■ **What to do**
Transcribe the lines from the start of the data below through the line with "Folding the sequences", word for word and nothing more.
= = =
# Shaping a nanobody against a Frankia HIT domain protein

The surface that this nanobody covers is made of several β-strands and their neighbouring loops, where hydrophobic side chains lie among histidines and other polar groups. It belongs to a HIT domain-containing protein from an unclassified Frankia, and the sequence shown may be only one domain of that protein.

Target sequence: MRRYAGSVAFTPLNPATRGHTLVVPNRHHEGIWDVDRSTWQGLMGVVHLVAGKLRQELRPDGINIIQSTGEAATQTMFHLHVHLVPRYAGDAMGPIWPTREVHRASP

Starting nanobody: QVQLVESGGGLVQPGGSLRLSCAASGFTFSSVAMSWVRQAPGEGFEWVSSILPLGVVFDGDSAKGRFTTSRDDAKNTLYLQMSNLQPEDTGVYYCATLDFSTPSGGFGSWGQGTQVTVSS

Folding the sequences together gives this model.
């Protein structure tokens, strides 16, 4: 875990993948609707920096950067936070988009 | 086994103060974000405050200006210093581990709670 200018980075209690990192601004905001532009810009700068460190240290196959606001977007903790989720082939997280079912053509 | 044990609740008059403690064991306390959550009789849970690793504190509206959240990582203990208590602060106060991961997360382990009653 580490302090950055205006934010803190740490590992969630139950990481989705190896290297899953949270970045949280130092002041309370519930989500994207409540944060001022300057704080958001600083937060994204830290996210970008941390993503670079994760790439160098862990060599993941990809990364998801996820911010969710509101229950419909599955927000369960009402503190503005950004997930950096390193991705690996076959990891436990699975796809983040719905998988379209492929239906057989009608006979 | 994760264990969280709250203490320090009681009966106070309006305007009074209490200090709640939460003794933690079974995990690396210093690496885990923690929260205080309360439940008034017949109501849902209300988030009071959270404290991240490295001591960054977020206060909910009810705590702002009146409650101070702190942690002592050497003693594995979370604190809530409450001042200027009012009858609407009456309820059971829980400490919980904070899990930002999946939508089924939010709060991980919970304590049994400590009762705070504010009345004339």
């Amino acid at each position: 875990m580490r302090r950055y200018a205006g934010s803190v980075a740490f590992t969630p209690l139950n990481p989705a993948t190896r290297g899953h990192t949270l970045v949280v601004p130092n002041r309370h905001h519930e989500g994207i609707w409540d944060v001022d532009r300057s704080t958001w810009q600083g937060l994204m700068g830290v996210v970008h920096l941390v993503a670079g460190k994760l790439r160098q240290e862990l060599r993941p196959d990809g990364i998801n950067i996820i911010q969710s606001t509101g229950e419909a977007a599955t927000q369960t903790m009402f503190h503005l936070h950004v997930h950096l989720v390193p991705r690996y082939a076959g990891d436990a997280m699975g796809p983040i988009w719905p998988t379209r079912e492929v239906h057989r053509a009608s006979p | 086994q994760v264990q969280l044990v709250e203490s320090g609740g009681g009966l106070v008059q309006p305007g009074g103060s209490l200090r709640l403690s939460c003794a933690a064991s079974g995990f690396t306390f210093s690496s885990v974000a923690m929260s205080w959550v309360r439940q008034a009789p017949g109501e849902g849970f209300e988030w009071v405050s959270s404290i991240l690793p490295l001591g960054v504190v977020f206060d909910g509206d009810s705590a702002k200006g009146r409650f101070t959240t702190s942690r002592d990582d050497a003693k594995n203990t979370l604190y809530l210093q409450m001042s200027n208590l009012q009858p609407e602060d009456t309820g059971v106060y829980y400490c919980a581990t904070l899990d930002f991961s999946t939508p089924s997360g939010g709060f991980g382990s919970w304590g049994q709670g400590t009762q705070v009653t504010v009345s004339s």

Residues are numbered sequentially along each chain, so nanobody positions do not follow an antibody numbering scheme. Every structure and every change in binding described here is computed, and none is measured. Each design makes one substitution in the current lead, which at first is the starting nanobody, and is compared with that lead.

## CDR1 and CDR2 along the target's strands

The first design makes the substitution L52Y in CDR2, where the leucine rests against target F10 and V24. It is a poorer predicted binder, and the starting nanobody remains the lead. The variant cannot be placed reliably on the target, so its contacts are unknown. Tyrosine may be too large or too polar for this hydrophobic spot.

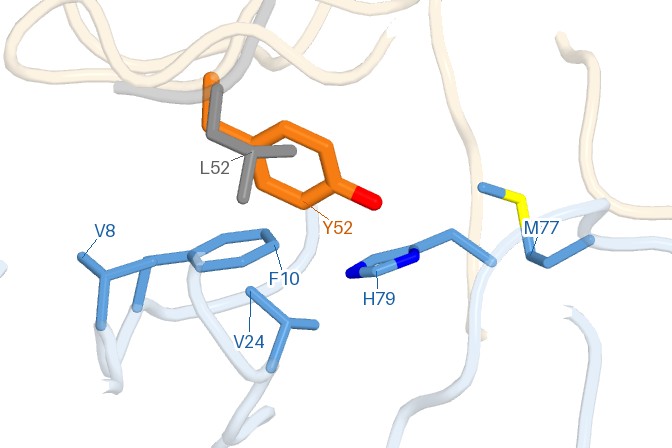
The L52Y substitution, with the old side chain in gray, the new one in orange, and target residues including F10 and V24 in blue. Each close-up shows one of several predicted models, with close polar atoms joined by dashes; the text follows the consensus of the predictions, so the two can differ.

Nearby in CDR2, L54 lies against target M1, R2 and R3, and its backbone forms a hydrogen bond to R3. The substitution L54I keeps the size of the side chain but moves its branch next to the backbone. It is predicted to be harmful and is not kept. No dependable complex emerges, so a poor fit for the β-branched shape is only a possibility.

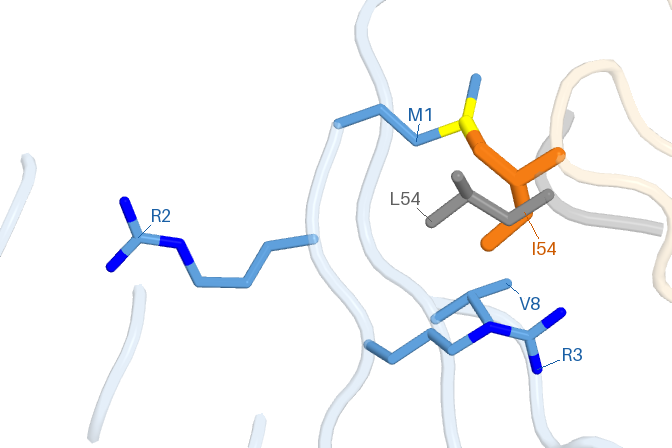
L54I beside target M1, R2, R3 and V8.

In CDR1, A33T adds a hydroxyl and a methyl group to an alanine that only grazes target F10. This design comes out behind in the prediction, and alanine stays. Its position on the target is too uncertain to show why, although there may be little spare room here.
= = =
■ **Result below**
# Shaping a nanobody against a Frankia HIT domain protein

The surface that this nanobody covers is made of several β-strands and their neighbouring loops, where hydrophobic side chains lie among histidines and other polar groups. It belongs to a HIT domain-containing protein from an unclassified Frankia, and the sequence shown may be only one domain of that protein.

Target sequence: MRRYAGSVAFTPLNPATRGHTLVVPNRHHEGIWDVDRSTWQGLMGVVHLVAGKLRQELRPDGINIIQSTGEAATQTMFHLHVHLVPRYAGDAMGPIWPTREVHRASP

Starting nanobody: QVQLVESGGGLVQPGGSLRLSCAASGFTFSSVAMSWVRQAPGEGFEWVSSILPLGVVFDGDSAKGRFTTSRDDAKNTLYLQMSNLQPEDTGVYYCATLDFSTPSGGFGSWGQGTQVTVSS

Folding the sequences together gives this model.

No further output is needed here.